I was planning on 4.56s for sure, just not positive how I'm going to do it. I could swap them into my current 1/2 ton axles relatively cheap or I could by 1 ton stuff that already has 4.56 gears. That's the more expensive way but trying to decide if that is the long term answer.

what does timing do at 4k and 5k no vacuum?
I didn't check that but I will tomorrow. I'm assuming I was at full advance at 3k, but worth a check.
 
yes, it definitely seems stronger so we're on the right track there. If I have time I'm going to try towing something this weekend to see how that feels.

I was planning on 4.56s for sure, just not positive how I'm going to do it. I could swap them into my current 1/2 ton axles relatively cheap or I could by 1 ton stuff that already has 4.56 gears. That's the more expensive way but trying to decide if that is the long term answer.


I didn't check that but I will tomorrow. I'm assuming I was at full advance at 3k, but worth a check.

You can guess what my answer would be on the way to gear it. I have spent alot to have 1/2 tons geared to 4.10s and now own 3 dana 60Fs.
 
what does timing do at 4k and 5k no vacuum?

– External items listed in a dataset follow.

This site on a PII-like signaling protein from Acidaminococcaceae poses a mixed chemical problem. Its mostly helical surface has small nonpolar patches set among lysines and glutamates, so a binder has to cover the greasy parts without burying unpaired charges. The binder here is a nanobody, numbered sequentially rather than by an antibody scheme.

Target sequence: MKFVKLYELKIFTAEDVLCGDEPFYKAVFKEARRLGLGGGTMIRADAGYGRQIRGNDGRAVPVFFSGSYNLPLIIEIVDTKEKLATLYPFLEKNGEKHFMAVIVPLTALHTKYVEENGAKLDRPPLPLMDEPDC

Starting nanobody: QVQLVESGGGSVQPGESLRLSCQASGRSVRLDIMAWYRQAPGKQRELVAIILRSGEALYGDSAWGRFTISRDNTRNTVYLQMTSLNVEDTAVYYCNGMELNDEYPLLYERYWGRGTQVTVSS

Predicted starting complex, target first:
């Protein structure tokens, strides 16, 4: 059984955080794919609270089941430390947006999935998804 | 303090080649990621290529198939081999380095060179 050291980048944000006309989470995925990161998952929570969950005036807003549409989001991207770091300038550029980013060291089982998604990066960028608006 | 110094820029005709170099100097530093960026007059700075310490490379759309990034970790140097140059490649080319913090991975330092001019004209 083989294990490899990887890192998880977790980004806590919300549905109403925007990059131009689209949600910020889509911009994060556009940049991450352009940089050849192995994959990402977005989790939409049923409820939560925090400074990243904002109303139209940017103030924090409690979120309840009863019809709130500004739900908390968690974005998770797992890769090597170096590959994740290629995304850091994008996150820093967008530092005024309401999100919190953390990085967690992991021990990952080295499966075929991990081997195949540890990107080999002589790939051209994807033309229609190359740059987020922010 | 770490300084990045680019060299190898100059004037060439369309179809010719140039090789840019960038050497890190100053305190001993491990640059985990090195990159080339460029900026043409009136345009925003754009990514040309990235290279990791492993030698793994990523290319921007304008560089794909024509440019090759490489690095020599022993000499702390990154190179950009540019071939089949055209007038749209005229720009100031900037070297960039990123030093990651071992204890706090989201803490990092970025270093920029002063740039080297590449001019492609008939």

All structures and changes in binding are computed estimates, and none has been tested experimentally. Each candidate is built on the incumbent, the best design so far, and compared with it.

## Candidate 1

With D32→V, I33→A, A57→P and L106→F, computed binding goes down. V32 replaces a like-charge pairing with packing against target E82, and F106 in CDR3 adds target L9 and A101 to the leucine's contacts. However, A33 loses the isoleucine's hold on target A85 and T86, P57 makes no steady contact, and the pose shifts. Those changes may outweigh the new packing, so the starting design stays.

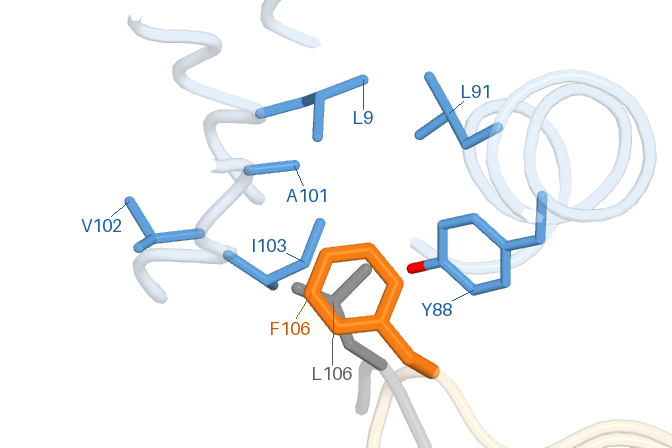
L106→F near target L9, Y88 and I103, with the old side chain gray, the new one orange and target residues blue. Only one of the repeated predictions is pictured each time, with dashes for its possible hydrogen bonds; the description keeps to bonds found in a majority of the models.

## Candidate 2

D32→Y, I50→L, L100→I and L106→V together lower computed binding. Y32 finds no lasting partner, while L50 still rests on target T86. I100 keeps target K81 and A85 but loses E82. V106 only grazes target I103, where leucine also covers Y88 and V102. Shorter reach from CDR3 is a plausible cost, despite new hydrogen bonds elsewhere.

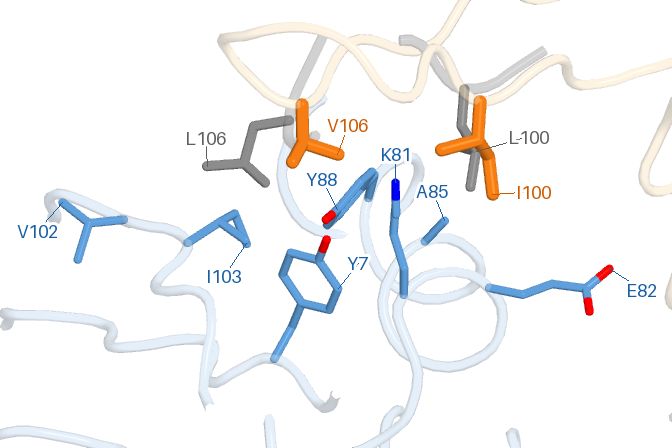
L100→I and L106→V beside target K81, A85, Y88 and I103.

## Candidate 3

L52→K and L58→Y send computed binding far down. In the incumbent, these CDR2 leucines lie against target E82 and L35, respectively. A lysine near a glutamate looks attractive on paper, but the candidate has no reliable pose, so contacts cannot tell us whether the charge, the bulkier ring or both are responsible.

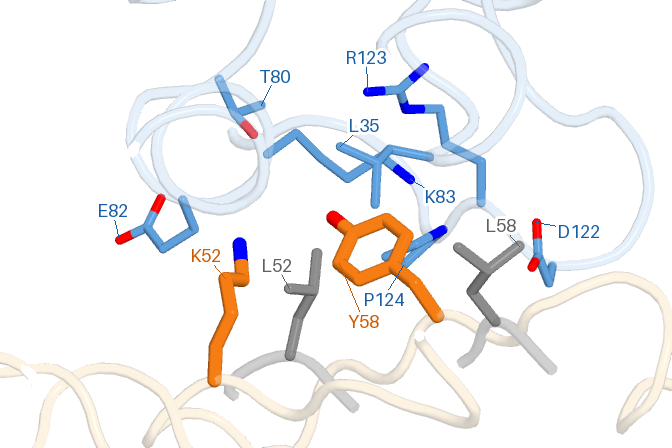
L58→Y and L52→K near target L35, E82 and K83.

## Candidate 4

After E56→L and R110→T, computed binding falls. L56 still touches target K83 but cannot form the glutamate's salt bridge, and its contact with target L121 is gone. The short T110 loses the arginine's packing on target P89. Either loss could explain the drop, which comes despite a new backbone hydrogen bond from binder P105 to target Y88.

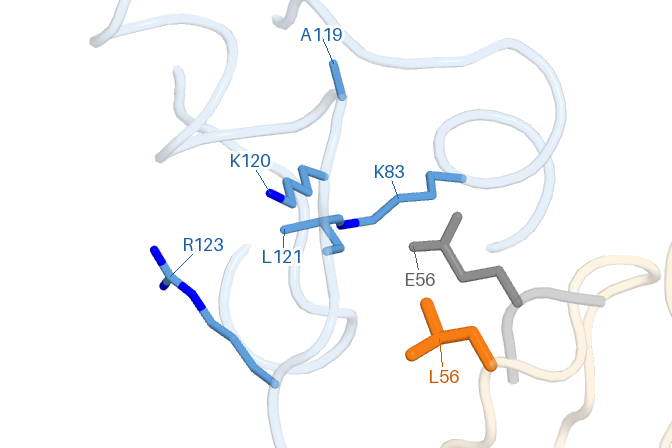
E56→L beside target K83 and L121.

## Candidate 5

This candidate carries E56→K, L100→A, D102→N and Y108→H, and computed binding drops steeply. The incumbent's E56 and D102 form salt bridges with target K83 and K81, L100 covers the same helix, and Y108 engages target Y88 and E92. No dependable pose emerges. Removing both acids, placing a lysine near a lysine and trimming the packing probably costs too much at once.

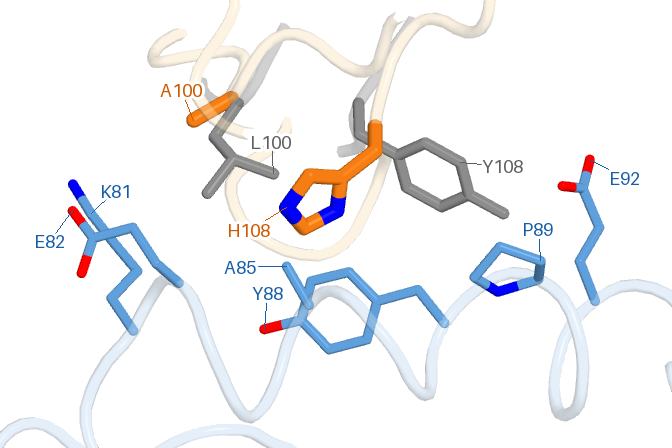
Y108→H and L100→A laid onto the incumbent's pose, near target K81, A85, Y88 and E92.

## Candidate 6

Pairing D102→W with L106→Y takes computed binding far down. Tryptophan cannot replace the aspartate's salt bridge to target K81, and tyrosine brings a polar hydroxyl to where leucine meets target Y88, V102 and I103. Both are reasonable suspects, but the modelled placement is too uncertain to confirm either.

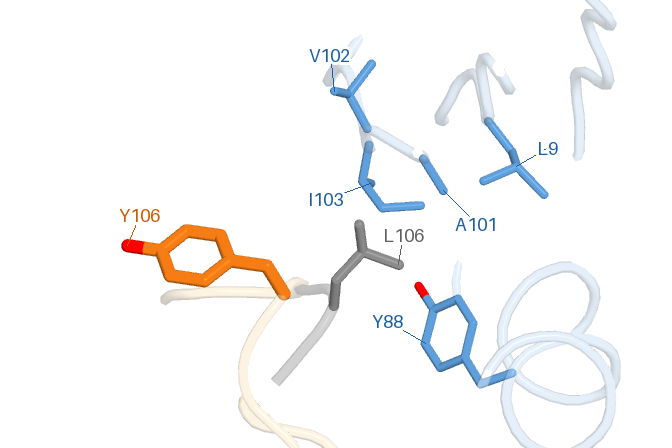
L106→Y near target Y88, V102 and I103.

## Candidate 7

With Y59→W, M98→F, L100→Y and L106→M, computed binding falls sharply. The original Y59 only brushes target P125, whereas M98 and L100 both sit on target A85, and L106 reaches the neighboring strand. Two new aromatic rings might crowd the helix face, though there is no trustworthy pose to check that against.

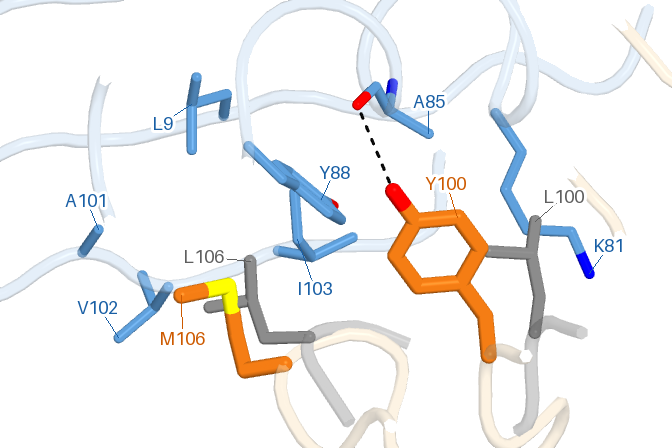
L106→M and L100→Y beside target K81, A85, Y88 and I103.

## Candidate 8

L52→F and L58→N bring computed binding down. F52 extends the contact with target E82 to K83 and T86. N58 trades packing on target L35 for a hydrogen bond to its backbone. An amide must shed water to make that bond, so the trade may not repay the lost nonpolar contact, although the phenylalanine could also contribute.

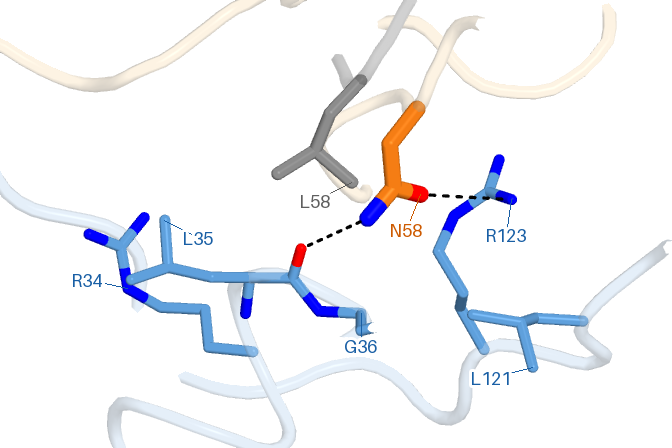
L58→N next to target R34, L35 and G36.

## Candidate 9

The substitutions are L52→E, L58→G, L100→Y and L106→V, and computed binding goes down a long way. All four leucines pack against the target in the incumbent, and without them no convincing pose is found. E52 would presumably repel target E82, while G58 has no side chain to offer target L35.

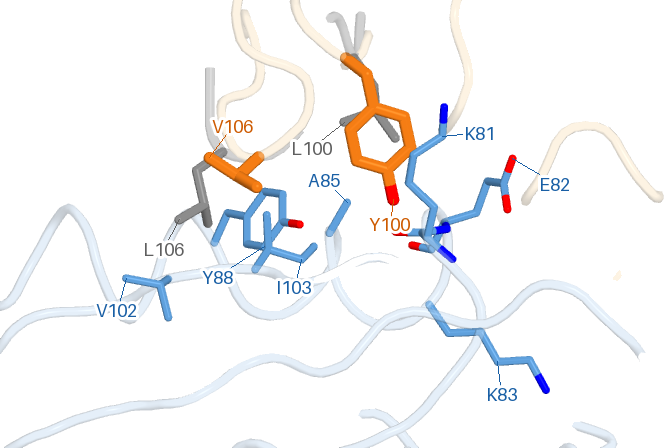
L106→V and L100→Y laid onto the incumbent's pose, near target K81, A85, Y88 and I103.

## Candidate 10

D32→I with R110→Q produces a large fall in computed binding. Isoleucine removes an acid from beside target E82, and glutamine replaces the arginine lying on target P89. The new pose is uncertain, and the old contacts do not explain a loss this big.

it "should" be what he set it at 3k rpm with vacuum advance disconnected. the vacumm advance helps get you better fuel milage at cruising rpms and as you get under a heavy load the vacuum goes away and the timing retards so you dont get detonation. unless you have some really heavy springs on the mechanical advance all mechanical timing should be "in" at or before 3k rpms.
 
I may be wrong but the way I set it up is 8* initial and 32-36 total @3000 rpm without vacuum line hooked up.

24* at idle is way way too much. that will cause your pinging issues for sure. especially at lower rpms like your talking about.

for me this has always worked for me. set up like this I didn't even have pinging in my 10 to 1 compression small block I had in my old truck, but I did have to run premium.